Dataset items:
::::
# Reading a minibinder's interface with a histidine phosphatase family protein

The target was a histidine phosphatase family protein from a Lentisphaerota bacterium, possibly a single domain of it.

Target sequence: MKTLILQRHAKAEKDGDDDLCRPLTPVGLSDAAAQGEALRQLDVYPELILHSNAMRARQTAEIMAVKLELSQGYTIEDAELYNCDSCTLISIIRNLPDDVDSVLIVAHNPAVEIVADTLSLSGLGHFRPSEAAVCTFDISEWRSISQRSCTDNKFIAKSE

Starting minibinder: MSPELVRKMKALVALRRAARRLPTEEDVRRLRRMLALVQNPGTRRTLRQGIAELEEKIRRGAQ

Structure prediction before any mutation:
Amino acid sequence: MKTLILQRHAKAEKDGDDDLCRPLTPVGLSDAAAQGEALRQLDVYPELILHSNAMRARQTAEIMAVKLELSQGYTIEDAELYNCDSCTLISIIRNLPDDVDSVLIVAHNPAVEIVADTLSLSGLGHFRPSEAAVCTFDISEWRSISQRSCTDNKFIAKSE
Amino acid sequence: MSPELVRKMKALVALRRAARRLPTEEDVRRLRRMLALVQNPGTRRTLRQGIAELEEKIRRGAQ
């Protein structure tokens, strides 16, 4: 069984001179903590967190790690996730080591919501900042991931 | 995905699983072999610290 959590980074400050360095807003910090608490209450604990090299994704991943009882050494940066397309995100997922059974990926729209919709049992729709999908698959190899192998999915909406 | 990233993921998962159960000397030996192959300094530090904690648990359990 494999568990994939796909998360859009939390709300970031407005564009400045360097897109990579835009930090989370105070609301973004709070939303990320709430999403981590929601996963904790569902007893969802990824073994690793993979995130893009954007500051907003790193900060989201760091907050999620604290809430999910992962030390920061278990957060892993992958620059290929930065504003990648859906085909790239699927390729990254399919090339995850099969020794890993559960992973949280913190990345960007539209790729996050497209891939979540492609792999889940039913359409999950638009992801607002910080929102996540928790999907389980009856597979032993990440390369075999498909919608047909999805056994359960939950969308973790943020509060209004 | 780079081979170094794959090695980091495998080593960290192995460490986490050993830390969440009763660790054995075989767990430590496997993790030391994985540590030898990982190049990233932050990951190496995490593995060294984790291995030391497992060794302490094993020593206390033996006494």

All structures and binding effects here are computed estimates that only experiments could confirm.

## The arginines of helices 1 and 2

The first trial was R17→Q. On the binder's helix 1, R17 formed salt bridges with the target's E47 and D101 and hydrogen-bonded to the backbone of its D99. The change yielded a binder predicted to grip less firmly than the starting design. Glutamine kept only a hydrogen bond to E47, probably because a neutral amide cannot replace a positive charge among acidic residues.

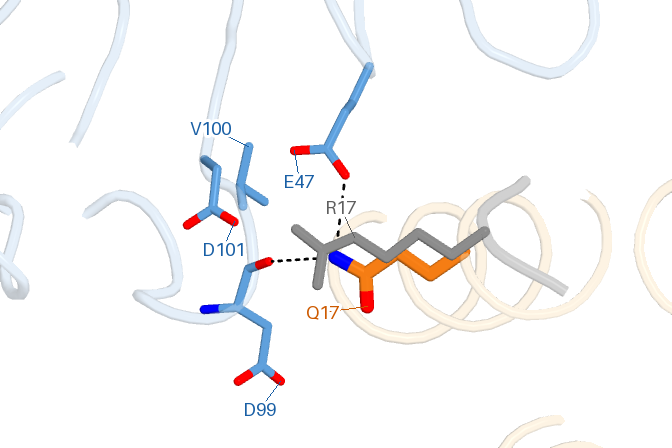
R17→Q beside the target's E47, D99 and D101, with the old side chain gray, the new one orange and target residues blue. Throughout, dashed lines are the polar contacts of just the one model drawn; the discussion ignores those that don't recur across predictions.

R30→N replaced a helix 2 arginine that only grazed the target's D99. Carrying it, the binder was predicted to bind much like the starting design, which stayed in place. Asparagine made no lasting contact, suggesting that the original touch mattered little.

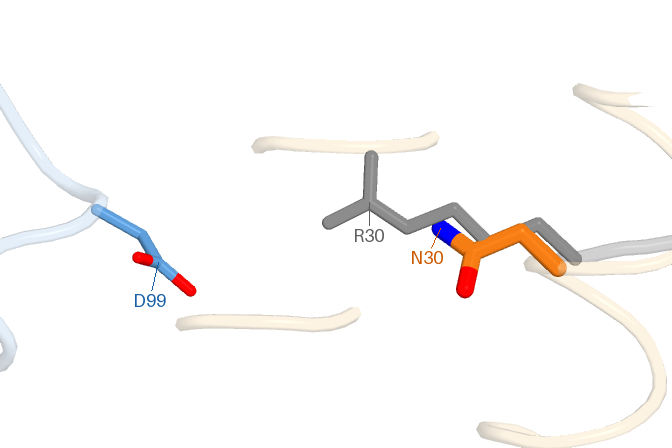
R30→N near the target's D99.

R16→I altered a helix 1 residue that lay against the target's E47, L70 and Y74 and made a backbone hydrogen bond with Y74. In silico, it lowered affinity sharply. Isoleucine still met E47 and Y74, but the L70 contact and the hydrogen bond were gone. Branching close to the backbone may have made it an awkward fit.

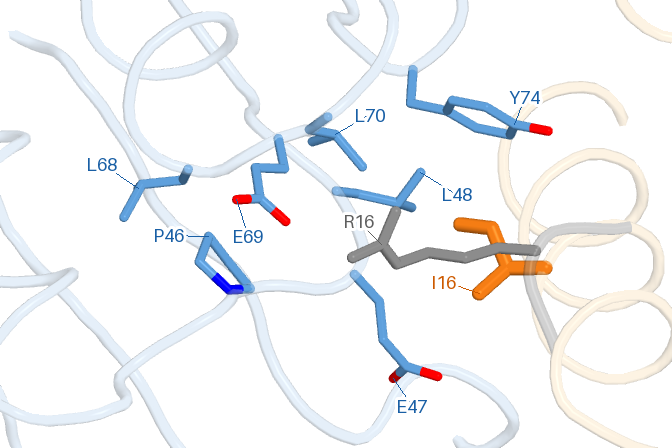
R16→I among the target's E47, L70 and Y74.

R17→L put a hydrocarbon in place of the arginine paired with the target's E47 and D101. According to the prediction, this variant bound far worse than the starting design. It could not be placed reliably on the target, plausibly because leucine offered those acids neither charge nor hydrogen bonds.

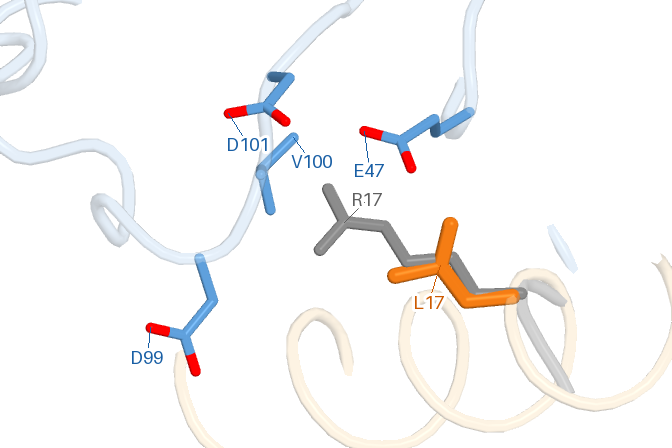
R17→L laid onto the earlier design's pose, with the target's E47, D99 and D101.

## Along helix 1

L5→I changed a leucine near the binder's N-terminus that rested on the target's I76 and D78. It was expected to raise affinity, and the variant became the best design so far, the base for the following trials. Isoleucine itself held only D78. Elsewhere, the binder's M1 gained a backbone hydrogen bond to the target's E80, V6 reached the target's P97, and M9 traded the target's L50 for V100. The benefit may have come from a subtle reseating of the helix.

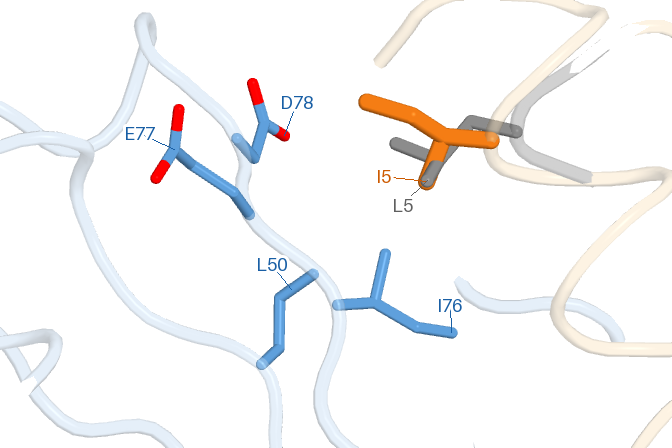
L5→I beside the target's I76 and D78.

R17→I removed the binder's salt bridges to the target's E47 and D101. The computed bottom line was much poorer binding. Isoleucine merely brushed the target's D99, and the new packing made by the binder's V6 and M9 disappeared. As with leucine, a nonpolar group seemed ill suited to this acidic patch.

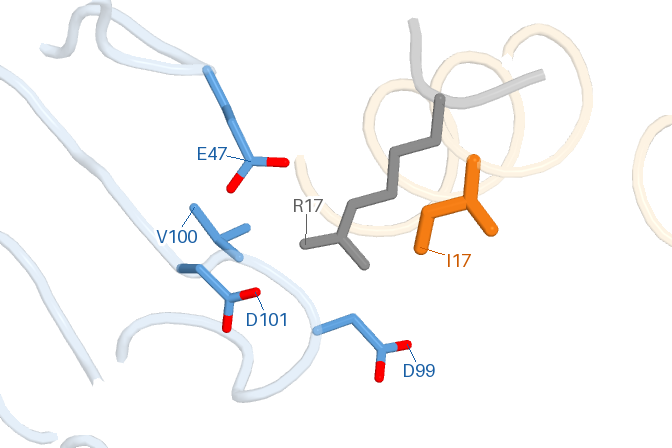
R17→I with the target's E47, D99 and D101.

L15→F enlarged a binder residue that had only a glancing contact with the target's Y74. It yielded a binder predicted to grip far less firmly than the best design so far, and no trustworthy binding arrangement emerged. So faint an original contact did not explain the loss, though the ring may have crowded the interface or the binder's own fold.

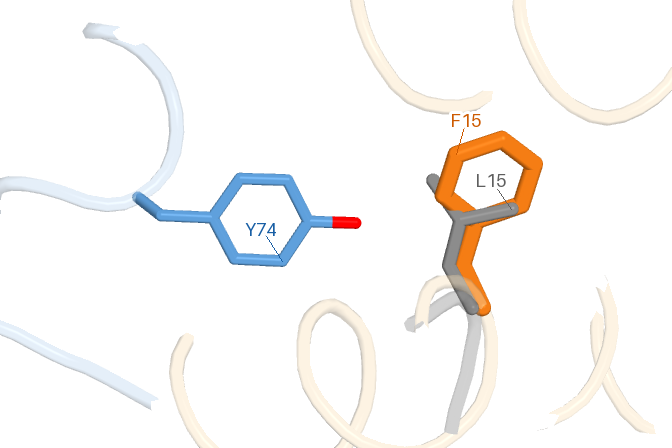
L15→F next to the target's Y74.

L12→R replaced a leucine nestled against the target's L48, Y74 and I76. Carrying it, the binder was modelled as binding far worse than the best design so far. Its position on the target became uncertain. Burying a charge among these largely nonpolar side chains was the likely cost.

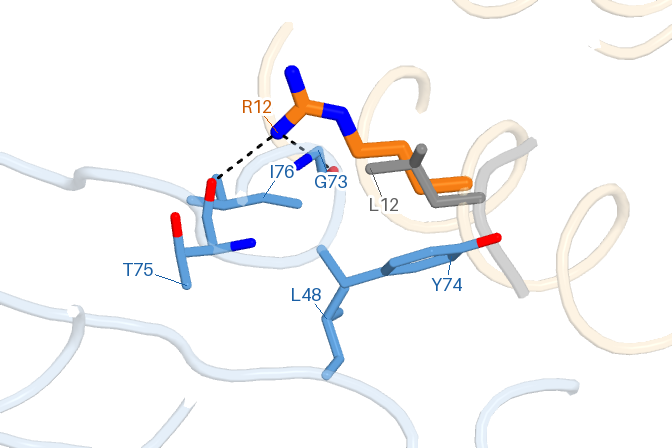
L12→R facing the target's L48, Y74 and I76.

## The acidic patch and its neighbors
::::
About this task: Write down again, exactly as given, only the lines above that fall from the line with "The target was" to the line with "Structure prediction before", inclusive.

Result below:
The target was a histidine phosphatase family protein from a Lentisphaerota bacterium, possibly a single domain of it.

Target sequence: MKTLILQRHAKAEKDGDDDLCRPLTPVGLSDAAAQGEALRQLDVYPELILHSNAMRARQTAEIMAVKLELSQGYTIEDAELYNCDSCTLISIIRNLPDDVDSVLIVAHNPAVEIVADTLSLSGLGHFRPSEAAVCTFDISEWRSISQRSCTDNKFIAKSE

Starting minibinder: MSPELVRKMKALVALRRAARRLPTEEDVRRLRRMLALVQNPGTRRTLRQGIAELEEKIRRGAQ

Structure prediction before any mutation:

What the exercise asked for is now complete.